Белое облачко одобрительно колыхнулось.
— Так вот, Кристина, мальчики появились на свет в одном роддоме, а с мамой Стасика мы лежали на соседних койках. И как-то очень сблизились, не смотря на разницу в возрасте, а потом и подружились. По возможности отмечали вместе дни рождения детей, и ребят старались привязать друг к другу. Одному ведь в этом мире трудно, вы согласны со мной?
— Да, — не моргнула глазом лгунья.
— Леночка с семьей сначала жила в Кузьминках, позже им дали хорошую квартиру в центре, но мы не переставали общаться. У взрослых дружба от перемены места не зависит. Когда Лена погибла, Стасик провел неделю у нас, потом бабушка увезла его в Сибирь, но мы с ними переписывались, не теряли отношений. Дима как-то туда съездил, Стасик на лето приезжал к отцу в Москву — друг друга не забывали. А когда Стас вернулся, мальчики сблизились еще больше, прямо не разлей вода. Мой Дима ведь тоже учился на художника, как и Стас. Только некому его было отмазать от армии, но тут уж, как говорится, каждому свое, — Евгения Захаровна отхлебнула давно остывший чай. — Когда прислали то, что осталось от сына, Стас не отходил от меня ни на шаг. А потом сказал, что, если я не против, он будет всегда маячить у меня перед глазами. Так и заявил, — улыбнулась сквозь слезы старушка, — буду маячить у вас перед глазами за двоих. А хотите, я покажу вам семейный альбом?
— В другой раз, если можно, — мягко отказалась почтальонша. — Мне, правда, уже нужно идти, я не всю пенсию разнесла.
— Да-да, милая, конечно, — опомнилась словоохотливая хозяйка, — извините, что вас заболтала. Одиночество развязывает язык перед хорошим человеком.

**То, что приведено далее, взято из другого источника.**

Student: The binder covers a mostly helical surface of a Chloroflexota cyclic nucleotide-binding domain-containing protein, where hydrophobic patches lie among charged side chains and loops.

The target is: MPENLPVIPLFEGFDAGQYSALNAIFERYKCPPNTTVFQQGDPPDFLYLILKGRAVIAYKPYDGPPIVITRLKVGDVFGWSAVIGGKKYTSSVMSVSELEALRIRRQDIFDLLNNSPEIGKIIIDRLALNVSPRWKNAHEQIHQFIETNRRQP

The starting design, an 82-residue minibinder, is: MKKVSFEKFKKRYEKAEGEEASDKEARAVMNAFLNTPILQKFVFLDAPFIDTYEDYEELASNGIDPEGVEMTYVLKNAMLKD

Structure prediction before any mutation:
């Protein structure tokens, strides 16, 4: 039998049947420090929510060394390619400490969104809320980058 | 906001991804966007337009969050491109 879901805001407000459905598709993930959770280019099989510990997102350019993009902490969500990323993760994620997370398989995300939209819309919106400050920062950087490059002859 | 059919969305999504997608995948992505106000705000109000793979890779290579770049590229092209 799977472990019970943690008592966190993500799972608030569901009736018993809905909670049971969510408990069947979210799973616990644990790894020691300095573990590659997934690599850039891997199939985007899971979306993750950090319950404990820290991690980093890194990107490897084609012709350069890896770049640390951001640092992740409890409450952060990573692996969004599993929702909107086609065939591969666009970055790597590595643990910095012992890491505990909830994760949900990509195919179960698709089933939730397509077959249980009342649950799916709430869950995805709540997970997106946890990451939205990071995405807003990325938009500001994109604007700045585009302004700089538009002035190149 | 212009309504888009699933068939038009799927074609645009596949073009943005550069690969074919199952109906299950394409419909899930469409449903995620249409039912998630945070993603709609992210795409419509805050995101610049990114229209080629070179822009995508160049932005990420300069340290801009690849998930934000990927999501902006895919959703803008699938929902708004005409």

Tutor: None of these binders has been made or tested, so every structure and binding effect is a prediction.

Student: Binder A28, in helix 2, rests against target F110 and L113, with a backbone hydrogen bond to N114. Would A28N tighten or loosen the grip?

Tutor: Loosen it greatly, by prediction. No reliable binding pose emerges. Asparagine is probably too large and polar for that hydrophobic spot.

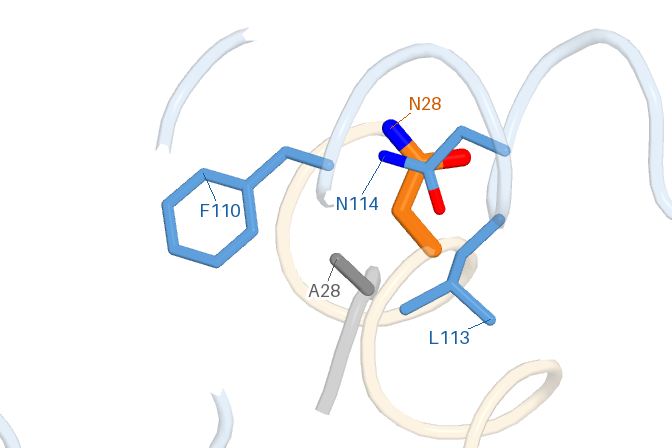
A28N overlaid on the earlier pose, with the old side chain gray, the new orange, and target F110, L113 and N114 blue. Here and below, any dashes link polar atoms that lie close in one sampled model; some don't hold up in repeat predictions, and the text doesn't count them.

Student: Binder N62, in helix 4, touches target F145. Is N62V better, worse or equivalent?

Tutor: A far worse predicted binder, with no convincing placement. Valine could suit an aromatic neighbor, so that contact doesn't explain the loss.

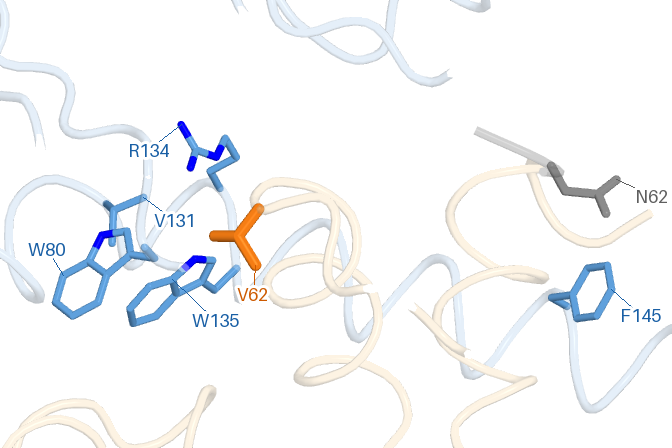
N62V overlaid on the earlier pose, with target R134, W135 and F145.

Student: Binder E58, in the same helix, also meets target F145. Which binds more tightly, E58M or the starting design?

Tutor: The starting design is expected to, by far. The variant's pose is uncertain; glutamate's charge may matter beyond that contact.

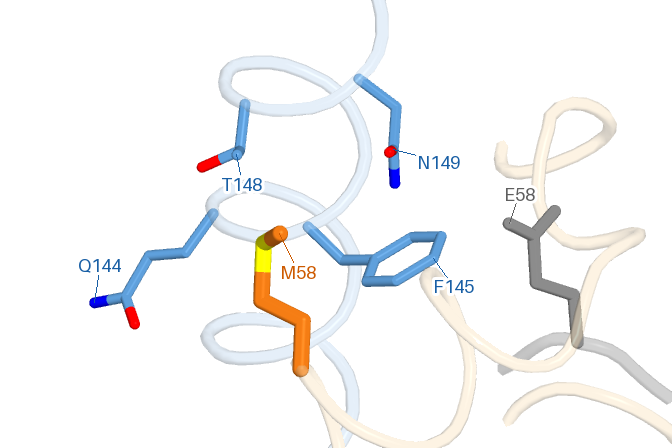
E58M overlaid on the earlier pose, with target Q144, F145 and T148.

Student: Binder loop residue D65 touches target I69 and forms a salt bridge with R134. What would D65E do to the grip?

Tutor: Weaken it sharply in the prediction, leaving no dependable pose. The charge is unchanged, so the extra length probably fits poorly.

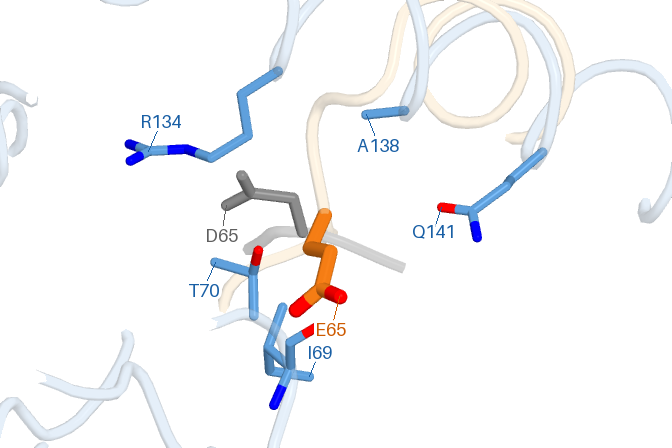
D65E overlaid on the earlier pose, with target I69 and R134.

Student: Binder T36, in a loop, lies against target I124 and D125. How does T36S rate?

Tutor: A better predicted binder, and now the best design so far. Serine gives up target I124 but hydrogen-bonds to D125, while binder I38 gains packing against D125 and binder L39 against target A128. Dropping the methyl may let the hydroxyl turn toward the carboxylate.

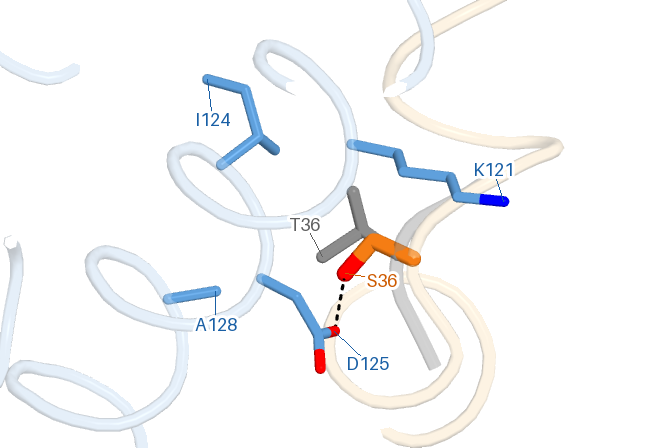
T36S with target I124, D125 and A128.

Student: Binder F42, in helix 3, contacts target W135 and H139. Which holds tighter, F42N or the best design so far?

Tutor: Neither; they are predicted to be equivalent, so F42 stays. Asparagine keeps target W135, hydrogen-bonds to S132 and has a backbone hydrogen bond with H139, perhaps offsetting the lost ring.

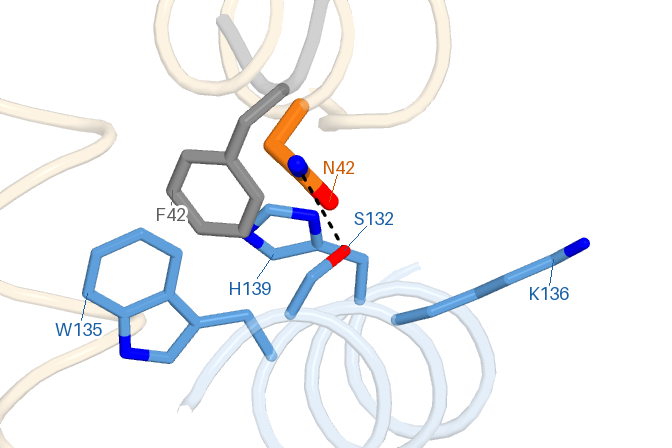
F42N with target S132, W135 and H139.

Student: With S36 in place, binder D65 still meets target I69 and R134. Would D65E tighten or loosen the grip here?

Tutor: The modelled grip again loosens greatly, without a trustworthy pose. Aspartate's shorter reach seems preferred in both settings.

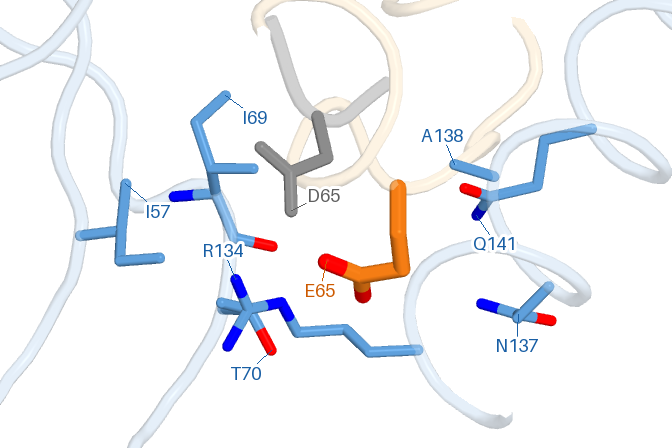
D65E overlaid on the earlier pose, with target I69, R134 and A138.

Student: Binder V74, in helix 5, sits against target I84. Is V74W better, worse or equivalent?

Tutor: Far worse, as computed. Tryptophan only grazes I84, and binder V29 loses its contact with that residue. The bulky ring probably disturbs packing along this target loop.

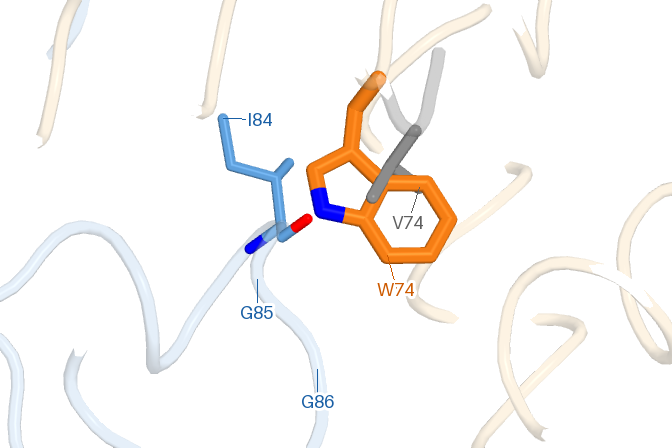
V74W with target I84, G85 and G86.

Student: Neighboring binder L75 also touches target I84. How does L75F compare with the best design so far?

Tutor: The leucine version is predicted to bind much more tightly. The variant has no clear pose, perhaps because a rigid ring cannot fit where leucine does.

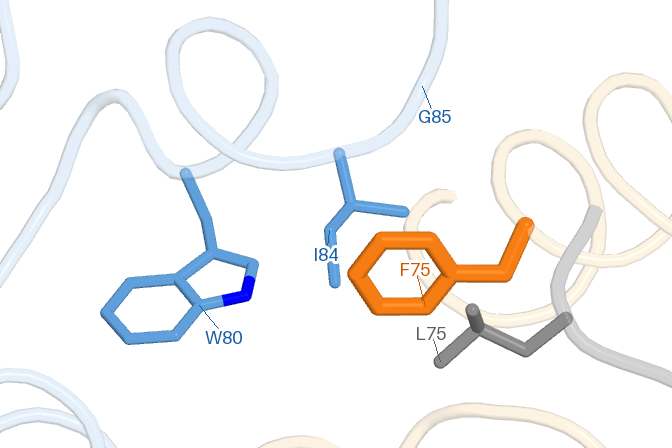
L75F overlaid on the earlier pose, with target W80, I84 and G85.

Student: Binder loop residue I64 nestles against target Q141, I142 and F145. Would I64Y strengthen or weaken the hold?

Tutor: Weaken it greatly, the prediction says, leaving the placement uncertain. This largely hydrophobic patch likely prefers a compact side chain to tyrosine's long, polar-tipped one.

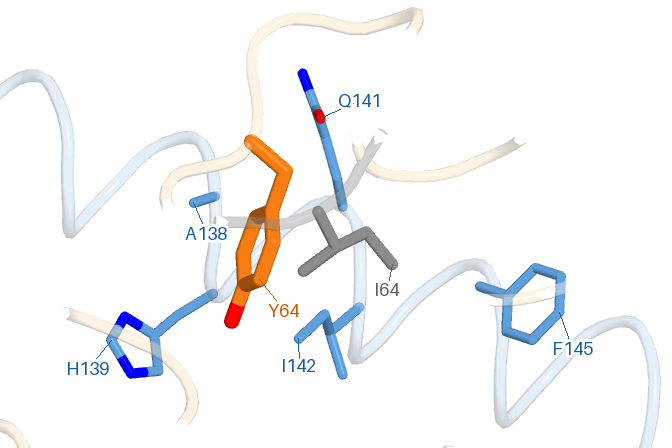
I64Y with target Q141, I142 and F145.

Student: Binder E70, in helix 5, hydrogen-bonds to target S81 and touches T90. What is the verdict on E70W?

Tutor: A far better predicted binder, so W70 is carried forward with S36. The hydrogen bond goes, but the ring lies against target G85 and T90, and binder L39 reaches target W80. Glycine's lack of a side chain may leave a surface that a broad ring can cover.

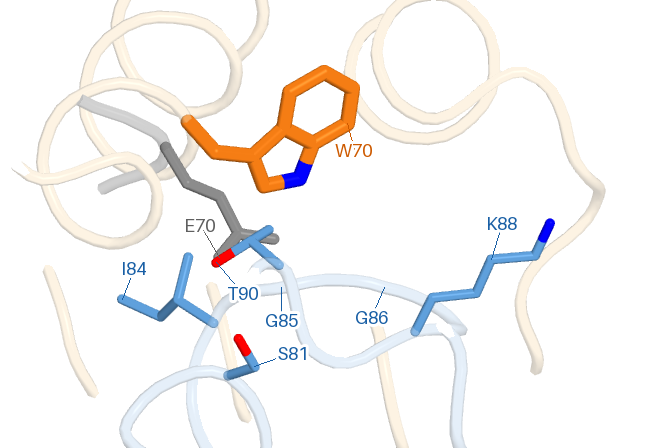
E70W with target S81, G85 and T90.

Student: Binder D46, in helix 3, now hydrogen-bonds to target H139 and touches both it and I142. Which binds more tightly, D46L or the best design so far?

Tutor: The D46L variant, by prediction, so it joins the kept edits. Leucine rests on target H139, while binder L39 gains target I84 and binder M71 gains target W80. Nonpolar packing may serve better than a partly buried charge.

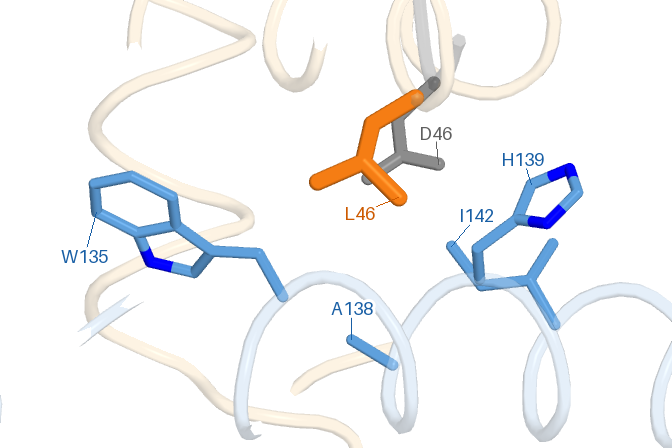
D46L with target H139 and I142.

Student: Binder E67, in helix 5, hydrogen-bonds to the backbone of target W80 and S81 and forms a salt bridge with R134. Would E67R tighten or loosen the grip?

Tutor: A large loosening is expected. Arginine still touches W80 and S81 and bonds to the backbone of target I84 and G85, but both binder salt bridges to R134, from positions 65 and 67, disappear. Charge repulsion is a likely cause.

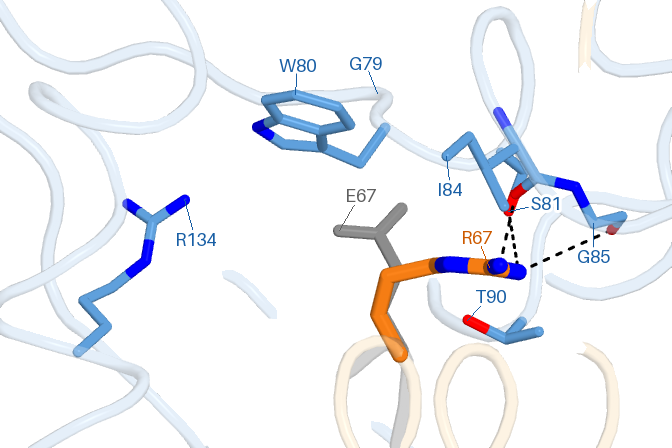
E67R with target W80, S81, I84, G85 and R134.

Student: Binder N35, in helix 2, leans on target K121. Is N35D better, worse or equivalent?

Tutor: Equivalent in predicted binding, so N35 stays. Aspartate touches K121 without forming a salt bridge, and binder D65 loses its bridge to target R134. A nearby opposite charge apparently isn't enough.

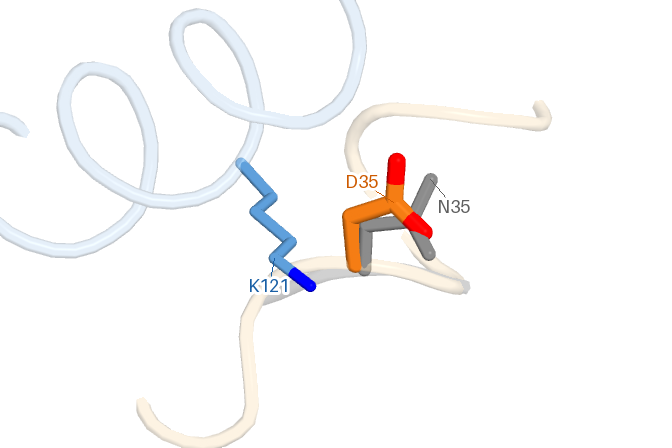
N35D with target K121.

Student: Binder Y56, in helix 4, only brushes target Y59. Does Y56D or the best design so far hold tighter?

«Идиотка безмозглая! — ругал себя «хороший человек», входя в арку двора. — Какого черта врала Корецкому? И как теперь выпутаться из этой дурацкой ситуации? Наоборот, надо было всю правду выложить, а заодно проверить на вшивость, что для него важнее: я или мой статус. И сюрприз теперь, естественно, накроется медным тазом, кому охота делать что-то приятное врунье? Гордость — это, конечно, плюс, но гордыня — уже минус. Дьявол гордился, да с неба свалился, а я, похоже, вляпалась похуже». Дальнейшее произошло в секунды, она даже толком понять ничего не успела. Сзади вдруг послышался топот, пробегающий парень резко дернул сумку, другой, слева, чем-то пшикнул в лицо, впереди выскочила знакомая машина, завизжали тормоза и все погрузилось в черноту…
Очнулась на чем-то жестковатом, тошнило, разламывалась голова, страшно хотелось пить. Жертва налета открыла глаза, на нее таращился перепуганный Стас.
— Слава Богу, я уж думал, не оклемаешься, в больницу придется везти.
— Сумка где? — непутевая почтальонша старалась говорить независимо и строго, но вышло жалкое нечленораздельное кваканье, надо быть логопедом, чтобы понять такую речь.
— Здесь твое орудие труда, не волнуйся, отбили, — ухмыльнулся спаситель.
— Как?
— Молча. Пить хочешь?
— Ага.
Корецкий выудил из-под сиденья бутылку, подцепил обычным ключом пробку, осторожно приподнял ее голову левой рукой, правой поднес воду ко рту. Она жадно припала к горлышку, никогда еще простая минералка не казалась такой вкусной.